Senja mengantarku ke dalam pelukan dinginnya malam. Membuat rasa malas menguasai tubuhku. Dengan rasa miris ku tatap suasana rumah, sungguh mengharukan. Di sudut dapur piring kotor bertumpuk, di luar kamar mandi setumpuk cucian kotor menggunung, belum lagi lantai rumah yang debunya menyerupai karpet tebal. Sungguh, membuatku tak nyaman.
Di luar rumah, hujan masih mengganas, deru petir membuat bulu kuduku berdiri, dan kilat yang menyambar melebihi terangnya lampu neon rumahku. Dalam derasnya hujan malam ini suasana sepi. Ayah sudah terlelap karena ia baru minum obat sedangkan ibu entah kemana. Tak biasanya ibu membiarkan rumah berantakan seperti ini. Dalam kelelahanku, ku coba sisingkan lengan baju. Ku tak mau ketika ibu datang, suasana rumah masih seperti ini. Dalam hati aku bertanya – tanya, kemanakah ibu?

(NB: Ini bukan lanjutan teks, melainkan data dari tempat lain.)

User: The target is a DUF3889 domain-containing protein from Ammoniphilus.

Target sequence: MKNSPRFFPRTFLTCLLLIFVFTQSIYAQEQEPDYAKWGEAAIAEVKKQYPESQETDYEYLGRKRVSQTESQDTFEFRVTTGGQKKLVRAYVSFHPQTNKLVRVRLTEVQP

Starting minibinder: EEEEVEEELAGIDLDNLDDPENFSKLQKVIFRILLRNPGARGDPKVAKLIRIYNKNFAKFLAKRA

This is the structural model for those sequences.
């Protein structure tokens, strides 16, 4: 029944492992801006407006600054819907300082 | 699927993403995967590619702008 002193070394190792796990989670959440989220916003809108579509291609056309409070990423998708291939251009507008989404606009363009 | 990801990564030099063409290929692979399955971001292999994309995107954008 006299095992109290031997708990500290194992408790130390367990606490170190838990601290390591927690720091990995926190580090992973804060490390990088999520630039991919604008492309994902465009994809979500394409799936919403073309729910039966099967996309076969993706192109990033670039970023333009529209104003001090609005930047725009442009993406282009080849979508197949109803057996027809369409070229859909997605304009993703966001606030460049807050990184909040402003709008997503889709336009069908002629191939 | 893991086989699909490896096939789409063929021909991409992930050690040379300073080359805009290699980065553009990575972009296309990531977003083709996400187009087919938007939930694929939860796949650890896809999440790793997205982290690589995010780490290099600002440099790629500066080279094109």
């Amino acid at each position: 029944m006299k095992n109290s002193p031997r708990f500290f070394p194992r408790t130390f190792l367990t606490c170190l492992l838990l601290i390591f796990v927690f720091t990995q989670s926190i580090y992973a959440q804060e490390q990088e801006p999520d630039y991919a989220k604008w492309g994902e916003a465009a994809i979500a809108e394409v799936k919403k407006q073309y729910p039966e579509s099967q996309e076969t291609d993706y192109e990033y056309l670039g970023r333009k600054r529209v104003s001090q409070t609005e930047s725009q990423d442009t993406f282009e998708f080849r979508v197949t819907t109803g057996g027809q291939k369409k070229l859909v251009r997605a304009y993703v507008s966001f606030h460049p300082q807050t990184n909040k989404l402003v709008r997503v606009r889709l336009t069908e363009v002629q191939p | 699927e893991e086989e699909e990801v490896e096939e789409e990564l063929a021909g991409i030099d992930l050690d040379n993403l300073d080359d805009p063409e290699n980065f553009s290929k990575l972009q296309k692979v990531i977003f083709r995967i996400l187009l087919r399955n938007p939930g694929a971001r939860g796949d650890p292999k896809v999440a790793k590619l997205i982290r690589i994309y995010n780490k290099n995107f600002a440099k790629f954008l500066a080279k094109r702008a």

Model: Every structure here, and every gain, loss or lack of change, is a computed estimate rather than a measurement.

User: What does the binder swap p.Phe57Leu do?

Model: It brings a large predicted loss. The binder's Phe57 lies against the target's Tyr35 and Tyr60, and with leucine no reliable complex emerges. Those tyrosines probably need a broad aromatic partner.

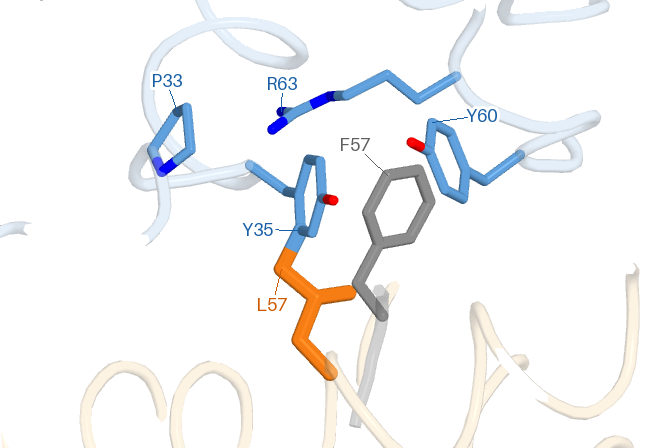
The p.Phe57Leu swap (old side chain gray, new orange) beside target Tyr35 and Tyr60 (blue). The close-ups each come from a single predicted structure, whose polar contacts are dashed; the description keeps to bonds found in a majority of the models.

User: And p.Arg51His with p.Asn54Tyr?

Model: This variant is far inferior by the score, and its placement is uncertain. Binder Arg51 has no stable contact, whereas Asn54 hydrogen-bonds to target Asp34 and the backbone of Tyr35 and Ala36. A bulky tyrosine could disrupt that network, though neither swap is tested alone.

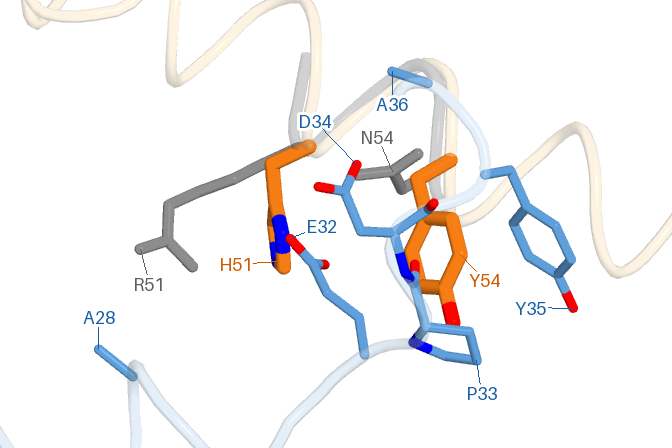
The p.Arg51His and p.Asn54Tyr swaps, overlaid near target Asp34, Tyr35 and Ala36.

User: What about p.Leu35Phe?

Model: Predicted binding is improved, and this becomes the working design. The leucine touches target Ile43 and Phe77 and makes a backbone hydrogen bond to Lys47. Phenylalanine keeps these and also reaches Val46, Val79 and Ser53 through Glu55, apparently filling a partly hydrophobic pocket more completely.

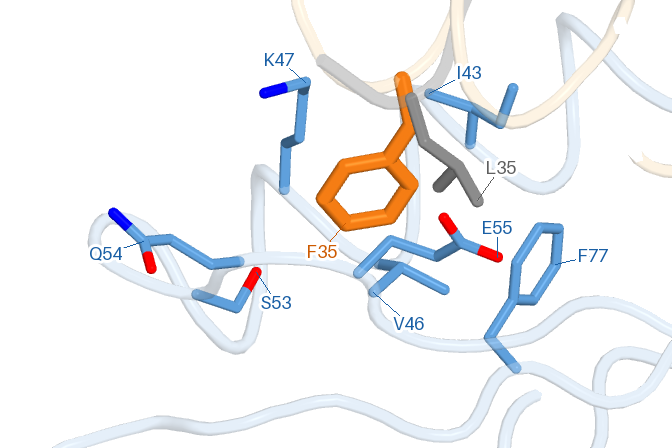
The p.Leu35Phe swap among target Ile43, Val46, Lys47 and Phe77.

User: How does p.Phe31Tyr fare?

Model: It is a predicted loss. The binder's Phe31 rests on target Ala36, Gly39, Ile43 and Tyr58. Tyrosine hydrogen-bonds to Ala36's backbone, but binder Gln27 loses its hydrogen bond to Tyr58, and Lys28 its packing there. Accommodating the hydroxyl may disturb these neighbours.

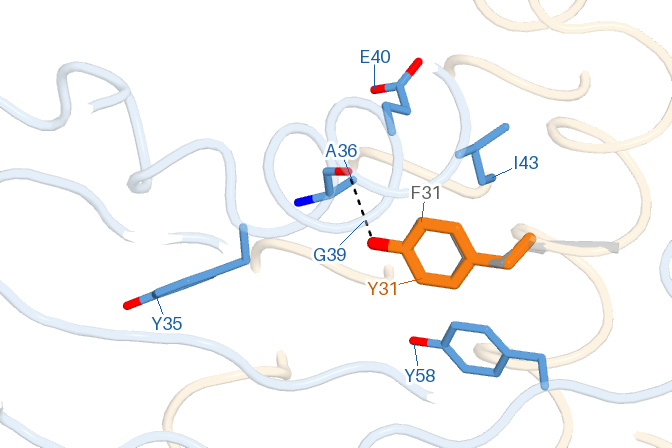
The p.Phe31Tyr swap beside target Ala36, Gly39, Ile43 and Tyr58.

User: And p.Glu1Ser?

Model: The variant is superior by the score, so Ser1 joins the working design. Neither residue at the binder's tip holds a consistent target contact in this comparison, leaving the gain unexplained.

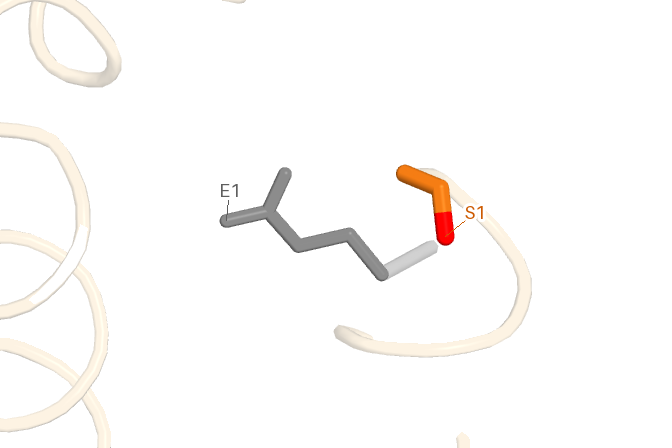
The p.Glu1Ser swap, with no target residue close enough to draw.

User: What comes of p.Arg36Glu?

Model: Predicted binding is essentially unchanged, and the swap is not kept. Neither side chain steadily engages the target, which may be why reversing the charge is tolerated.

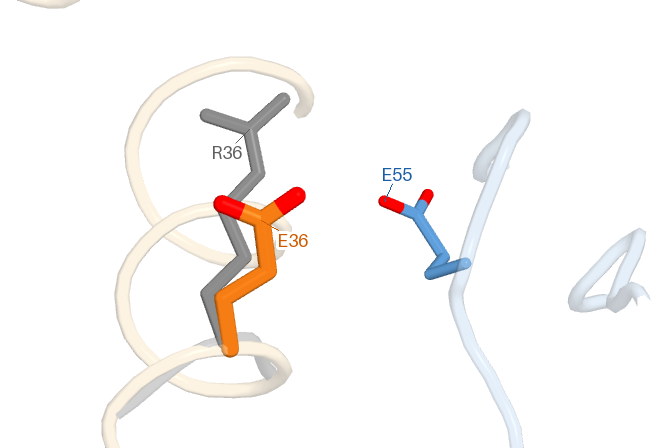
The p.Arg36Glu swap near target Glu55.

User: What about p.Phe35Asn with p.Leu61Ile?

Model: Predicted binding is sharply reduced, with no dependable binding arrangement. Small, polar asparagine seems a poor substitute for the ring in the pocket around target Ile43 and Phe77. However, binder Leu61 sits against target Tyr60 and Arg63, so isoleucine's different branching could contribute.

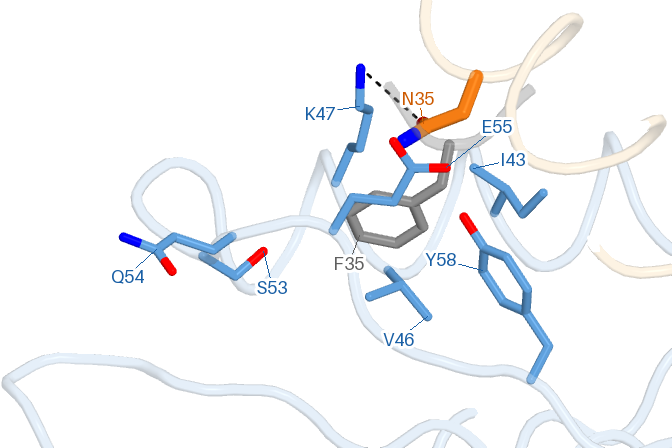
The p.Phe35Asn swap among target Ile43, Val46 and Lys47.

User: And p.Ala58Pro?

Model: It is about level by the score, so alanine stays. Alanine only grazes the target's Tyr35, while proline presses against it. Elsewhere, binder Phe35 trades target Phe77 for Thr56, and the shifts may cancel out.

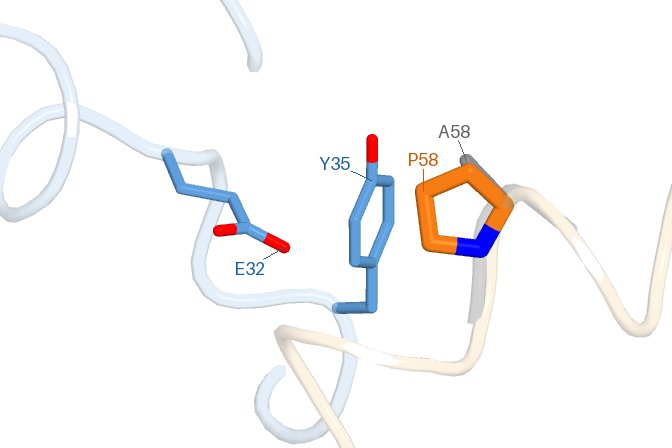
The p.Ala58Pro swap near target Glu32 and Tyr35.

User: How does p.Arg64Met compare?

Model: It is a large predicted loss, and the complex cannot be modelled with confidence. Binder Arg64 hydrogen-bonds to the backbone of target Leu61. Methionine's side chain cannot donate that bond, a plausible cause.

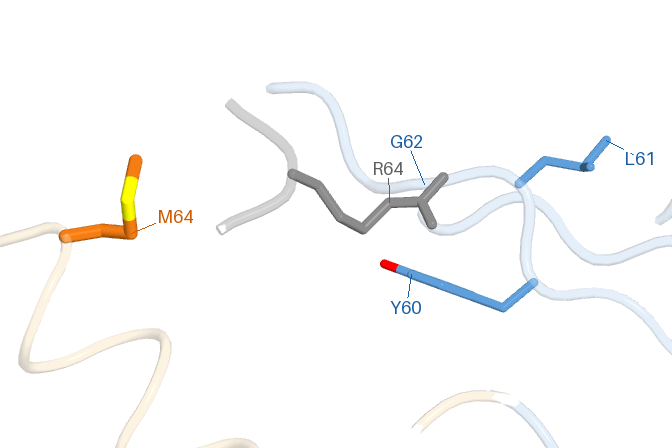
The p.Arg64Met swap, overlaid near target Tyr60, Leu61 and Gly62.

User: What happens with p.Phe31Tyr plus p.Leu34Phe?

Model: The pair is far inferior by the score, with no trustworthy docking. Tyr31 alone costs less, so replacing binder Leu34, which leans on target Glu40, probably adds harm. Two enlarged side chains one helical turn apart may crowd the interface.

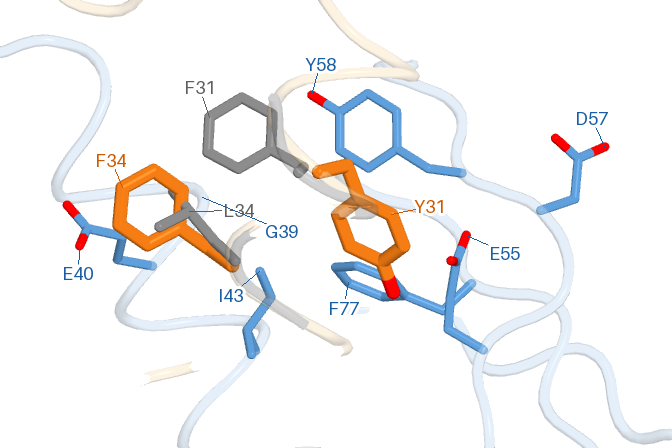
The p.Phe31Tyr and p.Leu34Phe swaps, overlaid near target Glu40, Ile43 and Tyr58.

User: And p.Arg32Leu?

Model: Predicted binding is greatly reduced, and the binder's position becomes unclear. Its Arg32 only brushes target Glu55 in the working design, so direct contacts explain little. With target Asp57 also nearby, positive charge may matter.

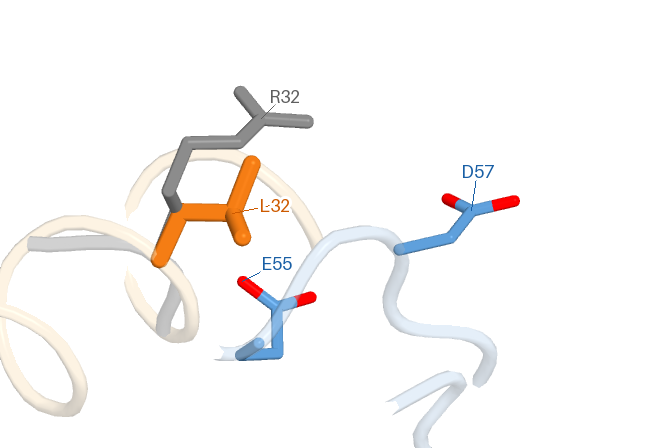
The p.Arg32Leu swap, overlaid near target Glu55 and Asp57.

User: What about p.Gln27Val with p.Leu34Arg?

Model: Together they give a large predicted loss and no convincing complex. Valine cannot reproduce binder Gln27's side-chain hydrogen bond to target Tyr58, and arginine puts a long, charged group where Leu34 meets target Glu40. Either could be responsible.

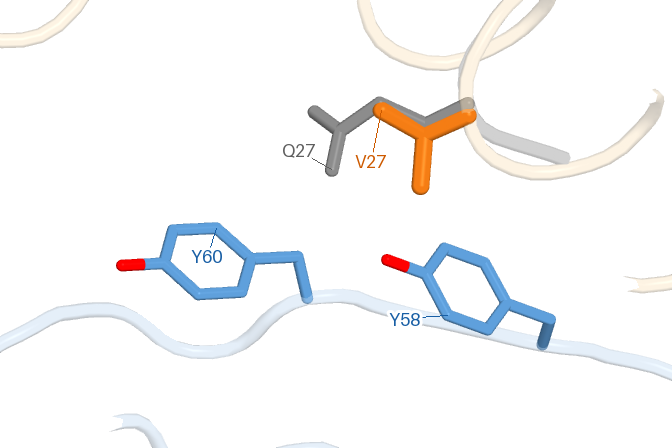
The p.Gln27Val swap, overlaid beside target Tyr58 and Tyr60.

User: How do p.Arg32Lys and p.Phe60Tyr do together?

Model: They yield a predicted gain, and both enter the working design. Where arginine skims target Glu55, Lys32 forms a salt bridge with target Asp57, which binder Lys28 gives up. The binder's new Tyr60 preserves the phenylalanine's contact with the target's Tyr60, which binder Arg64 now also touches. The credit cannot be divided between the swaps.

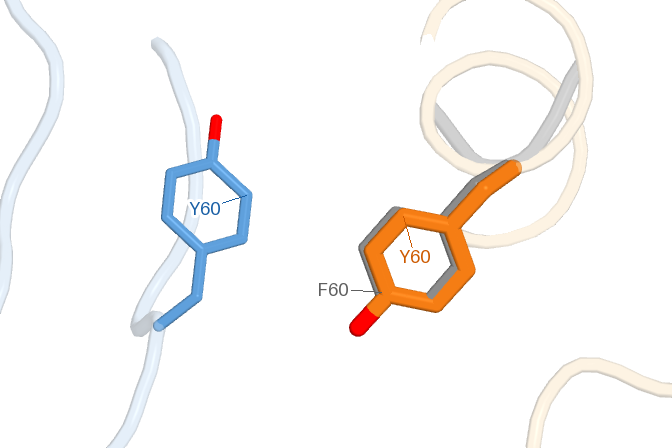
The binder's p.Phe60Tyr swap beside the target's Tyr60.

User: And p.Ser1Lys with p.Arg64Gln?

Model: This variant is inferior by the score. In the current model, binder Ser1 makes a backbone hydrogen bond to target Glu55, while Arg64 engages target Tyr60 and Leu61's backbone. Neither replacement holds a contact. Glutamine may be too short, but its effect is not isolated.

Mungkinkah ia mengalami musibah hingga ia sampai pulang selarut ini?
“TOK…TOK…TOK…”
Suara ketukan pintu seakan menjadi jawaban atas Tanya dalam hatiku.
“Bu Lastri? “
“Iya, ini ibu. Tadi ada salam dari ibumu. Malam ini dia menginap di rumah bu Dara, jadi dia minta maaf tidak bias pulang. Dia titip ayahmu.”
“Iya bu, terimakasih…”
“Iya, sama – sama”
Kehidupan rumah tangga yang selalu berada dalam kemiskinan membuat ibu dan ayah bekerja keras. Sedangkan pendidikan mereka hanya sebatas sekolah dasar. Dengan berbekal ijazah SD, ayah dan ibu mencoba keberuntungan mencari kerja. Alhasil, mereka hanya mendapat kerja sebagai buruh. Ayah sebagai buruh bangunan sedangkan ibu menjadi buruh rumah tangga. Alhamdulillah, dalam keadaan sesulit ini, aku masih bias mengenyam bangku perkuliahan dengan berbekal otak yang ku miliki.
Aku teringat malam itu, ketika ayah pulang diantar oleh teman bekerjanya. Katanya ayah terjatuh di sekitar proyek. Sesaat aku dan ibu bersyukur karena ayah tidak apa – apa. Namun, seminggu berlalu, ayah mengalami lumpuh. Lumpuh total. Ketika aku dan ibu membawanya ke puskesmas, kata dokter yang menanganinya, ayahku terkena stroke. Dan untuk kesembuhan selanjutnya, ayah perlu dibawa ke rumah sakit untuk perawatan.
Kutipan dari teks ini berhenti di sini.